ASSIGNMENT - Once the line with "The modelled interaction" is found in the entries below, repeat it and each following line exactly, up to and including the line with "Binder E24 bonds". Add no other lines.

### INPUT DATA ###

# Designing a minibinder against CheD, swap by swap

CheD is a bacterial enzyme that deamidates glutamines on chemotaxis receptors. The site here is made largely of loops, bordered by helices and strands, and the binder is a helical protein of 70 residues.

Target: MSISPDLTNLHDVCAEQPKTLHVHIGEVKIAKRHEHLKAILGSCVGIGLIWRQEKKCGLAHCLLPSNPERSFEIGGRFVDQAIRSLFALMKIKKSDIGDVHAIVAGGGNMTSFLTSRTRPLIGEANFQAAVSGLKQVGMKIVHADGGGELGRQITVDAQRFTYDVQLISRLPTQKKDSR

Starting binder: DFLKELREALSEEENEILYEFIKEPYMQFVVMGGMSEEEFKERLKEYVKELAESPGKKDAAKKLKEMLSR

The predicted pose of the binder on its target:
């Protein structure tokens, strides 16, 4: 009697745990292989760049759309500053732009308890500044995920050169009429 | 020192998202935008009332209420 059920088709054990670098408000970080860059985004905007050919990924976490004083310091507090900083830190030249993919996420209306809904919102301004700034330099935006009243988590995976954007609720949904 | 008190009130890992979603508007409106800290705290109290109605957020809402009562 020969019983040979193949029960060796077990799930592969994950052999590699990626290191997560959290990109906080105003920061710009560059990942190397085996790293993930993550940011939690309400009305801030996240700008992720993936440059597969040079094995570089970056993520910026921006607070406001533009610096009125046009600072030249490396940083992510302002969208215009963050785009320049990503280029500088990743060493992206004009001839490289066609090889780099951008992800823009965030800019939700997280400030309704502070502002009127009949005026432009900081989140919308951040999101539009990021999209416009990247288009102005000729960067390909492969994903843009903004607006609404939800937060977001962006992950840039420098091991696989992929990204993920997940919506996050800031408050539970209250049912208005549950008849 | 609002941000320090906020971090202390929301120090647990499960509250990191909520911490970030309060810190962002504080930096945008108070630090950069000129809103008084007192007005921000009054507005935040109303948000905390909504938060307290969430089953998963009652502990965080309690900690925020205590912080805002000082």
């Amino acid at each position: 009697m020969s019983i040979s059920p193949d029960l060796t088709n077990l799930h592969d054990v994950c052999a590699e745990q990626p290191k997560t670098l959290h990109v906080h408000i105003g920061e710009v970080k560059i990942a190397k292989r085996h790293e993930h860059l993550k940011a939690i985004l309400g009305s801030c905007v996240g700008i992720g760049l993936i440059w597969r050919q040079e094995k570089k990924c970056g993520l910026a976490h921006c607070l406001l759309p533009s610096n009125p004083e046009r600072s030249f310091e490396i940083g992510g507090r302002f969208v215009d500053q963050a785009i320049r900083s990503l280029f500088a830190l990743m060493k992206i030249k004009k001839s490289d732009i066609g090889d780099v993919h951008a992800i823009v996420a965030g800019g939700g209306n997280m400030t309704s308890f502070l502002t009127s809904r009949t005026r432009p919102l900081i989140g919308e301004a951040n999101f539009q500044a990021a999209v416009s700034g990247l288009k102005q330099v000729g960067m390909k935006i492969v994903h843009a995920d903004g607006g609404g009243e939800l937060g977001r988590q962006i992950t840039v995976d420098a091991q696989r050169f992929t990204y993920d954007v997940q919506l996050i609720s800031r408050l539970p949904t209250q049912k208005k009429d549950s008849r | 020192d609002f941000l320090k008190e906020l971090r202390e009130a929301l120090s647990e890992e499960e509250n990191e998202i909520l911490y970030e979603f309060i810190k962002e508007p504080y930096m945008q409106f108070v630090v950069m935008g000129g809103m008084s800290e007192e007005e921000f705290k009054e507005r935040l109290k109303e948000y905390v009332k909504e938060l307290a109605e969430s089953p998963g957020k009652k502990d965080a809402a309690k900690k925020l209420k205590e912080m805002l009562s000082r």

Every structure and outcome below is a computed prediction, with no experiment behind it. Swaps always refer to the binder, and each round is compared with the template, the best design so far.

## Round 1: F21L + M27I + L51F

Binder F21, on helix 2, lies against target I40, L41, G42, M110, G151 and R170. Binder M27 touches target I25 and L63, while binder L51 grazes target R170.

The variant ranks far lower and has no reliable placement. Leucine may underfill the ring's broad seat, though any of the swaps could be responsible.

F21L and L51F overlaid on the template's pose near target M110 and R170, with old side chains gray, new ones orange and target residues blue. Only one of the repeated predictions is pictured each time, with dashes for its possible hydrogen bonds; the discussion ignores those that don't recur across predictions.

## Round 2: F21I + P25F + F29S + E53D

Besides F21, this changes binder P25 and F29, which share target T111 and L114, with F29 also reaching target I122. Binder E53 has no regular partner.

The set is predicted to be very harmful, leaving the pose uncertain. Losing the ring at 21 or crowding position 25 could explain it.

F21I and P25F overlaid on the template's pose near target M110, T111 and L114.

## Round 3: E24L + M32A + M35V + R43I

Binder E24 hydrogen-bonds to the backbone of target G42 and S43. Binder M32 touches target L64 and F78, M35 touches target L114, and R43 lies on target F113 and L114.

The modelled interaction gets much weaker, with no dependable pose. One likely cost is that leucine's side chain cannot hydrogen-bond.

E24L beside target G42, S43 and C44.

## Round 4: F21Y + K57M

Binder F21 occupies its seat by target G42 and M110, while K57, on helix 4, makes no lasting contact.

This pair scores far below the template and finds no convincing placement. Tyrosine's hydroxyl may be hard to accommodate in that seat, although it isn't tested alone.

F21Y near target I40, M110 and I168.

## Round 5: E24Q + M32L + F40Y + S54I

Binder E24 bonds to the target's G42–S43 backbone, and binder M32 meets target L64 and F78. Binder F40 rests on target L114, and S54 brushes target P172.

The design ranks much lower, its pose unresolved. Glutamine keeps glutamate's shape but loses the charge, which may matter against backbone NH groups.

###

COMPLETED EXERCISE -
The modelled interaction gets much weaker, with no dependable pose. One likely cost is that leucine's side chain cannot hydrogen-bond.

E24L beside target G42, S43 and C44.

## Round 4: F21Y + K57M

Binder F21 occupies its seat by target G42 and M110, while K57, on helix 4, makes no lasting contact.

This pair scores far below the template and finds no convincing placement. Tyrosine's hydroxyl may be hard to accommodate in that seat, although it isn't tested alone.

F21Y near target I40, M110 and I168.

## Round 5: E24Q + M32L + F40Y + S54I

Binder E24 bonds to the target's G42–S43 backbone, and binder M32 meets target L64 and F78. Binder F40 rests on target L114, and S54 brushes target P172.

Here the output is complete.